Another intentionally crippling assault is the usurpation by states of the Senate Madison proposed. Under Madison’s proposal, the Federal House would convene and as its first order of business would elect by itself and from within its elected representatives, a smaller Senate at staggered terms in the beginning of two, four, and six until a point in the future when senators senators would be able to serve six year terms. The states did not appoint or elect senators in Madison’s plan, again an affront the minority could not tolerate. The opportunity again lost for politicians to build bridges across the institutional divide was lost. The Senate itself then burned what was left of that chasm by inflicting the filibuster on itself, which by Madison’s light is twice the anti-democratic black mark against his vision of democratic centralization.

These two black marks if restored by amendment would create a new state effectively. But, we can go deeper and lance the boil created by the minority paranoia of the pre-Civil War period. We can renegotiate the Constitution and the Bill of Rights that ensued because of Virginia’s intransigence, by selecting delegates based on today’s more democratic censuses, and not by the despicable standards of minority owning slaves or employing indentured servants for indebtedness. Let’s replay the battle between the “Virginia” and “New Jersey” plans and see what kind of “Great Compromise” we can devise.

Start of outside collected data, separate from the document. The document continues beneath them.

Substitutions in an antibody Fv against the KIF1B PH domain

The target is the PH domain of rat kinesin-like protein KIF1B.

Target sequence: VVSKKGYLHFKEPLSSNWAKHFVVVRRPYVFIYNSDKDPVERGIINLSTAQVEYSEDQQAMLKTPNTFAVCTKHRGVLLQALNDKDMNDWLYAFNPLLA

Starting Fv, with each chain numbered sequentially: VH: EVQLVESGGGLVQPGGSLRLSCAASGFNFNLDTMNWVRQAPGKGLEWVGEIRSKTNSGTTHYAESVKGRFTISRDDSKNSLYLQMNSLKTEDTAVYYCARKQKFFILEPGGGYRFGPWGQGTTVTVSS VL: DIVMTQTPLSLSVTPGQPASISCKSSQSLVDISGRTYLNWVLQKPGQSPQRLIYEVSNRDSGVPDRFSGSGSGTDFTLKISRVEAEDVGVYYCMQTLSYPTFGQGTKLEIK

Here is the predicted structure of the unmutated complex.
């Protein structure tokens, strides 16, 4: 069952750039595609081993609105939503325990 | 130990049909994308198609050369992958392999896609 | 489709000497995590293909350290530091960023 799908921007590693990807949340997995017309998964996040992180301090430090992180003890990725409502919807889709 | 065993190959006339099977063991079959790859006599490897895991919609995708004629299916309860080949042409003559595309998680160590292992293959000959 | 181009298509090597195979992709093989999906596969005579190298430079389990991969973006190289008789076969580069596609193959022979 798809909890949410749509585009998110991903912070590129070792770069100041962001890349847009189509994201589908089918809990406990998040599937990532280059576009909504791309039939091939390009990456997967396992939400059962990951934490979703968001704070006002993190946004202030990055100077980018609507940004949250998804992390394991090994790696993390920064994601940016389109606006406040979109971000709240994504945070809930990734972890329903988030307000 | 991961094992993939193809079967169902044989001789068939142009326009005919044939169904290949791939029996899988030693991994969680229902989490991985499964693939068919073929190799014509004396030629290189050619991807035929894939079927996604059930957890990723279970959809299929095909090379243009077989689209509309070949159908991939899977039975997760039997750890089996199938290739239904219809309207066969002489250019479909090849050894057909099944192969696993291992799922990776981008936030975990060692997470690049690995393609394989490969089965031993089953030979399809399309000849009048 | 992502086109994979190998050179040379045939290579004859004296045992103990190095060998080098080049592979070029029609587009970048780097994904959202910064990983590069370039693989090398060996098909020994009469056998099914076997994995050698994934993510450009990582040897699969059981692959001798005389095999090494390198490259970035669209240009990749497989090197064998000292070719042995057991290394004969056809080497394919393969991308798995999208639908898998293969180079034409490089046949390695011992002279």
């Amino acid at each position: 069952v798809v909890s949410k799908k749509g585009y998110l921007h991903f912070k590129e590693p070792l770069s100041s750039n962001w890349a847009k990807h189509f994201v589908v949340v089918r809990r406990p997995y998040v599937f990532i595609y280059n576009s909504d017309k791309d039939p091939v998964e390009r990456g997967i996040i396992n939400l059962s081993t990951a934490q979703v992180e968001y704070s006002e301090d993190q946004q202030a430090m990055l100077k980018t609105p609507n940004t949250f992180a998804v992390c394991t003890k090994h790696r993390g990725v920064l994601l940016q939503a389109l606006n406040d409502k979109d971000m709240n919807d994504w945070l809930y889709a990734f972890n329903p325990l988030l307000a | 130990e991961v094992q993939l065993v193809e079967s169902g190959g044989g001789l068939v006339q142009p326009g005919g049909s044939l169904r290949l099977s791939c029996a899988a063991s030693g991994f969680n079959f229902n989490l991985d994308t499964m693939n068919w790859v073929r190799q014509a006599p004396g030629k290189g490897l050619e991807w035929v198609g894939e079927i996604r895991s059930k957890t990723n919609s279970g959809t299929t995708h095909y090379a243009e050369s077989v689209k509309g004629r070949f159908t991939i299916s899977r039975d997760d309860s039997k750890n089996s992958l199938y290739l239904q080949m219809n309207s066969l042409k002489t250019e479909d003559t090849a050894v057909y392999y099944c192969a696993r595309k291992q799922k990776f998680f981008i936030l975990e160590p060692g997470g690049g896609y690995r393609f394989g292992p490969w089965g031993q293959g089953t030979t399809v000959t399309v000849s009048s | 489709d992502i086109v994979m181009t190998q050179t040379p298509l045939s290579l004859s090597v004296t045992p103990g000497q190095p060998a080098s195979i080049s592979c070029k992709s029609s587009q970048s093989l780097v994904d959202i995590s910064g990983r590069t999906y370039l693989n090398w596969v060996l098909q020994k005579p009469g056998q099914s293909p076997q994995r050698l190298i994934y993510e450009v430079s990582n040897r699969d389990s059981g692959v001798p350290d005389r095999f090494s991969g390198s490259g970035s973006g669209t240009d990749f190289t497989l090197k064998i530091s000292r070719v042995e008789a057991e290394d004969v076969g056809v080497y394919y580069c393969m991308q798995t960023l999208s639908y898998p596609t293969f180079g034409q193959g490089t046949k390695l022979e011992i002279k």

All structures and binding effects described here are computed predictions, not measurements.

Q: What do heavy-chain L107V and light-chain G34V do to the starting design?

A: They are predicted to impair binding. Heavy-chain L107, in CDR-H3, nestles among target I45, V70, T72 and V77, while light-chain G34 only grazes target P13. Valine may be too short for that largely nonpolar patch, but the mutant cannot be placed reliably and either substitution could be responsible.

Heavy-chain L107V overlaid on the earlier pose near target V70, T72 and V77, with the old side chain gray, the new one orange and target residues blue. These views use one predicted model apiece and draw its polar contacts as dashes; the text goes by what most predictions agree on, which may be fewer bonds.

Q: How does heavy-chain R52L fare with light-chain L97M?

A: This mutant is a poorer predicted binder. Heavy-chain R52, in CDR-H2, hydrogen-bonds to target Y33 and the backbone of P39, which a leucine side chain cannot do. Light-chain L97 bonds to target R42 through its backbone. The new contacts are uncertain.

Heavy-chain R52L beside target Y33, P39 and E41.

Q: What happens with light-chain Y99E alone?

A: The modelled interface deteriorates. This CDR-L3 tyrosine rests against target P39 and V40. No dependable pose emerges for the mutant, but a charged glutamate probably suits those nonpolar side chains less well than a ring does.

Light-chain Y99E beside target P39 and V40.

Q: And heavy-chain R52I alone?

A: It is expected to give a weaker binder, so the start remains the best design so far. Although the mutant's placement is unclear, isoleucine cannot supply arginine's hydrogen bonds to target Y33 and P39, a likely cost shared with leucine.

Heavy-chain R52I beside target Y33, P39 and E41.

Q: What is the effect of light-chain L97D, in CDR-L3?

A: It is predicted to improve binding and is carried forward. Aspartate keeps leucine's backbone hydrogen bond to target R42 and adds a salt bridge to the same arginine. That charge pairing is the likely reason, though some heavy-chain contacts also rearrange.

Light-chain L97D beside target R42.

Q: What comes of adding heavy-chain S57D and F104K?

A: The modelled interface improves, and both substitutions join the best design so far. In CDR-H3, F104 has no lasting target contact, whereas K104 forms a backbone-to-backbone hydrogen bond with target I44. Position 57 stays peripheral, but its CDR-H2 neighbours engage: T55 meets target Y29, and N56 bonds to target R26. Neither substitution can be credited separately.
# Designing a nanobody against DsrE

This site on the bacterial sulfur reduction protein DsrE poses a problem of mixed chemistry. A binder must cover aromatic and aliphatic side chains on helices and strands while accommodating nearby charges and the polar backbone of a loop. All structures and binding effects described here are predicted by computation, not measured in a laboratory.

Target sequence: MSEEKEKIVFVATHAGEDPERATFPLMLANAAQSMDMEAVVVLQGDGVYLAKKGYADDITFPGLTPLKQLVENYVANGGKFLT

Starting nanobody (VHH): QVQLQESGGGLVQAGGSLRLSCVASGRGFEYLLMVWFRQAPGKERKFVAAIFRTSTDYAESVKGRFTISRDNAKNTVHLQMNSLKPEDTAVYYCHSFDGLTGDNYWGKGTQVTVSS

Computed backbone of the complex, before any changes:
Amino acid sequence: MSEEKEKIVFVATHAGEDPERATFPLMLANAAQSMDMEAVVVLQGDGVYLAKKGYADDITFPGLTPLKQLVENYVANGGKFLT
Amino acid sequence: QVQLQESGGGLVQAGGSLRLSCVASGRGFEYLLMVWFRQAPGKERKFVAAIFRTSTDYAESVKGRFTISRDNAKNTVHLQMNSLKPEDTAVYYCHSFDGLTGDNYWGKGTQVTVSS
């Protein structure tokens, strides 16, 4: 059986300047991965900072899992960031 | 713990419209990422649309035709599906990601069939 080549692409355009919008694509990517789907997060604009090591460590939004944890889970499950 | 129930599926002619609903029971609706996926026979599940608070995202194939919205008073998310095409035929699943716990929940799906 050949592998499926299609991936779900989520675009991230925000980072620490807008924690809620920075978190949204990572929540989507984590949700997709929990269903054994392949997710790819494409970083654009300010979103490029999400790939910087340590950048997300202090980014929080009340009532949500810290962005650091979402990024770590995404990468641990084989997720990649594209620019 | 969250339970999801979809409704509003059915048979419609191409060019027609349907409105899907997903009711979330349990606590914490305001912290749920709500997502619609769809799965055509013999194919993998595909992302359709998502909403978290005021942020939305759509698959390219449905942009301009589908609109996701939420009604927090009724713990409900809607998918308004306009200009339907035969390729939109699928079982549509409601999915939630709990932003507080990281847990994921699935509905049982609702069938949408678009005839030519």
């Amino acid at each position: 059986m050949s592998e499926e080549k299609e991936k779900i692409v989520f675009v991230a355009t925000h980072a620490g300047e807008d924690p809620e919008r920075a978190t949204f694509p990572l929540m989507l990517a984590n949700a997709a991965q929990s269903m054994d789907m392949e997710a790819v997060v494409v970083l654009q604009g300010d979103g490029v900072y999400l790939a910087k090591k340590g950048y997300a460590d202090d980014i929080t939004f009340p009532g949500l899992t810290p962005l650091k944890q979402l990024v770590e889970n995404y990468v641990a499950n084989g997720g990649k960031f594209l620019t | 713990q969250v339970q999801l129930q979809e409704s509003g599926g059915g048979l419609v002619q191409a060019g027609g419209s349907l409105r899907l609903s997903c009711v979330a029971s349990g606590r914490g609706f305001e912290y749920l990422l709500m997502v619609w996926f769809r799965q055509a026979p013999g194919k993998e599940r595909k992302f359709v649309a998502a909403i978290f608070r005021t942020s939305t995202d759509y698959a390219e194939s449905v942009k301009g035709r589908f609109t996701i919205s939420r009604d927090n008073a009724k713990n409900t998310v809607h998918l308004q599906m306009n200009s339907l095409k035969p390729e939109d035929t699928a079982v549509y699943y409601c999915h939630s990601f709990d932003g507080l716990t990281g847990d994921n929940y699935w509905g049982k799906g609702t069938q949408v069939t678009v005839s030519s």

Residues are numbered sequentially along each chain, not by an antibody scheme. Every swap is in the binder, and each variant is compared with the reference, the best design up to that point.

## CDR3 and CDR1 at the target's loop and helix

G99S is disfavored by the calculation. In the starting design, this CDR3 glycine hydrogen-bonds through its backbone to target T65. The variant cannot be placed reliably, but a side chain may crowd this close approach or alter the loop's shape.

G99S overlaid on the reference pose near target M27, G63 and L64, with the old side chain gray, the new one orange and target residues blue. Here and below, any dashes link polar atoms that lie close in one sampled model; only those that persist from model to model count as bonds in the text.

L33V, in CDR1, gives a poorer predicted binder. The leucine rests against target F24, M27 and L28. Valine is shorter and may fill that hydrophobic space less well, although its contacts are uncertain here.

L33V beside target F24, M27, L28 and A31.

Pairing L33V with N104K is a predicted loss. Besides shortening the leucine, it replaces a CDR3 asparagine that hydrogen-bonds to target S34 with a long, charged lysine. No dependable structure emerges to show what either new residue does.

The United States of America, indivisible and with liberty and justice for all, needs institutions. These venerable traditions are always jealously policed by a majority through elections and, if need be, protest (as occurred with Shay’s, the anti-slavery movement, the progressive movement, the Civil Rights movement, feminism, and the LGBT enlightenment). We are not a nation of rights, of minority privileges, and  that grievances rode our institutions for generations, i.e., the filibuster, but a democratic nation ruled by laws.